[Listed entries — start]
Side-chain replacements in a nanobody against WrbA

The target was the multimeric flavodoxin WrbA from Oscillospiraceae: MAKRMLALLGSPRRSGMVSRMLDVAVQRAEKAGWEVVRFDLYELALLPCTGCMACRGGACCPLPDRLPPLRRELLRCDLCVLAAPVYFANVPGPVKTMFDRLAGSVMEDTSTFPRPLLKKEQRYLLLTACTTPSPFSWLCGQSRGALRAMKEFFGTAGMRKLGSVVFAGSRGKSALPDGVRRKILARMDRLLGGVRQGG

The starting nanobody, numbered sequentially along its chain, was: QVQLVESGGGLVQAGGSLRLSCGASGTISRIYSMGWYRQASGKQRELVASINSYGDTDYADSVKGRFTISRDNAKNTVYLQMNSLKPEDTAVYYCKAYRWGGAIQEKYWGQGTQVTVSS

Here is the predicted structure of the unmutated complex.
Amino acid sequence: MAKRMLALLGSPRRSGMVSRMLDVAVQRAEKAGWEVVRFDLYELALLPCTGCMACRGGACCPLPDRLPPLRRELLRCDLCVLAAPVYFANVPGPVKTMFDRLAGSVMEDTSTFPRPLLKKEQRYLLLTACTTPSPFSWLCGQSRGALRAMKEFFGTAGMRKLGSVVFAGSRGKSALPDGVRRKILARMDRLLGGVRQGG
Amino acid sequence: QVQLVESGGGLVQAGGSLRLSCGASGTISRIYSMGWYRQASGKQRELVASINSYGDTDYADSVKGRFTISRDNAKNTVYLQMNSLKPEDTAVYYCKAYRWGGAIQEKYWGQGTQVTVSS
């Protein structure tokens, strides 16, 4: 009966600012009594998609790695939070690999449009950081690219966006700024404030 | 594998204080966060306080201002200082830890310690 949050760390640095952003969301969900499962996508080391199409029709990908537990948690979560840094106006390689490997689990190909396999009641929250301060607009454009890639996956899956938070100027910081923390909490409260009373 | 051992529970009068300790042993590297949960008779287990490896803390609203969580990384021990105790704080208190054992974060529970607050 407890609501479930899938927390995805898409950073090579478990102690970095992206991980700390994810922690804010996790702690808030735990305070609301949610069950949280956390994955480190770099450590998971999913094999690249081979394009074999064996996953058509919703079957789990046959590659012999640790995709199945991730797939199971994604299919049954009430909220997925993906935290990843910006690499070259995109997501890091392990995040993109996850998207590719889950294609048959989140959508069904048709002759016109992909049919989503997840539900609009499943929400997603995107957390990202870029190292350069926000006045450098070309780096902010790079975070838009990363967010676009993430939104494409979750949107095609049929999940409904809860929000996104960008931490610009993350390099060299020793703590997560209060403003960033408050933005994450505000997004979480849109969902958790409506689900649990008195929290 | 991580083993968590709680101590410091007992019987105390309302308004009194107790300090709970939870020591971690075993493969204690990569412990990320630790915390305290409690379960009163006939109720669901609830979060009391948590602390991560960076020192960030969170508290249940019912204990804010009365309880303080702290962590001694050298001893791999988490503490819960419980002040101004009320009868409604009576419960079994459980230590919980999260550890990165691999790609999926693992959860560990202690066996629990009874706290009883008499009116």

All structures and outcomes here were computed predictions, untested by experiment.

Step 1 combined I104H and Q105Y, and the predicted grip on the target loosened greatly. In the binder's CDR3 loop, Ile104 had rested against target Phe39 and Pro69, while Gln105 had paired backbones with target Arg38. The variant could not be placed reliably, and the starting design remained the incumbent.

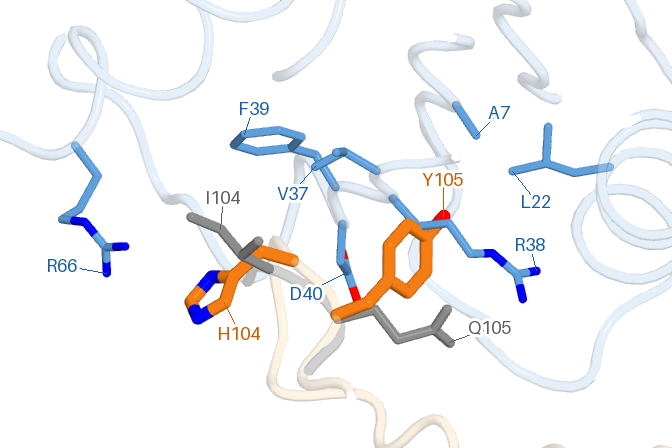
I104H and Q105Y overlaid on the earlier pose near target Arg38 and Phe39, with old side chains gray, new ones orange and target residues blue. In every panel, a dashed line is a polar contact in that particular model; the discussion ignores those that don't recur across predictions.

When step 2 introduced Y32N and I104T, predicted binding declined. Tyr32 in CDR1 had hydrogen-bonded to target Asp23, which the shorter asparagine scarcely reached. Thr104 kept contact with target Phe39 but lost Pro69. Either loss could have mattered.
[Listed entries — finish]
Instructions for the task:
From the entries, work out how many lines include the word "nanobody", answering with the number only.

Answer area:
2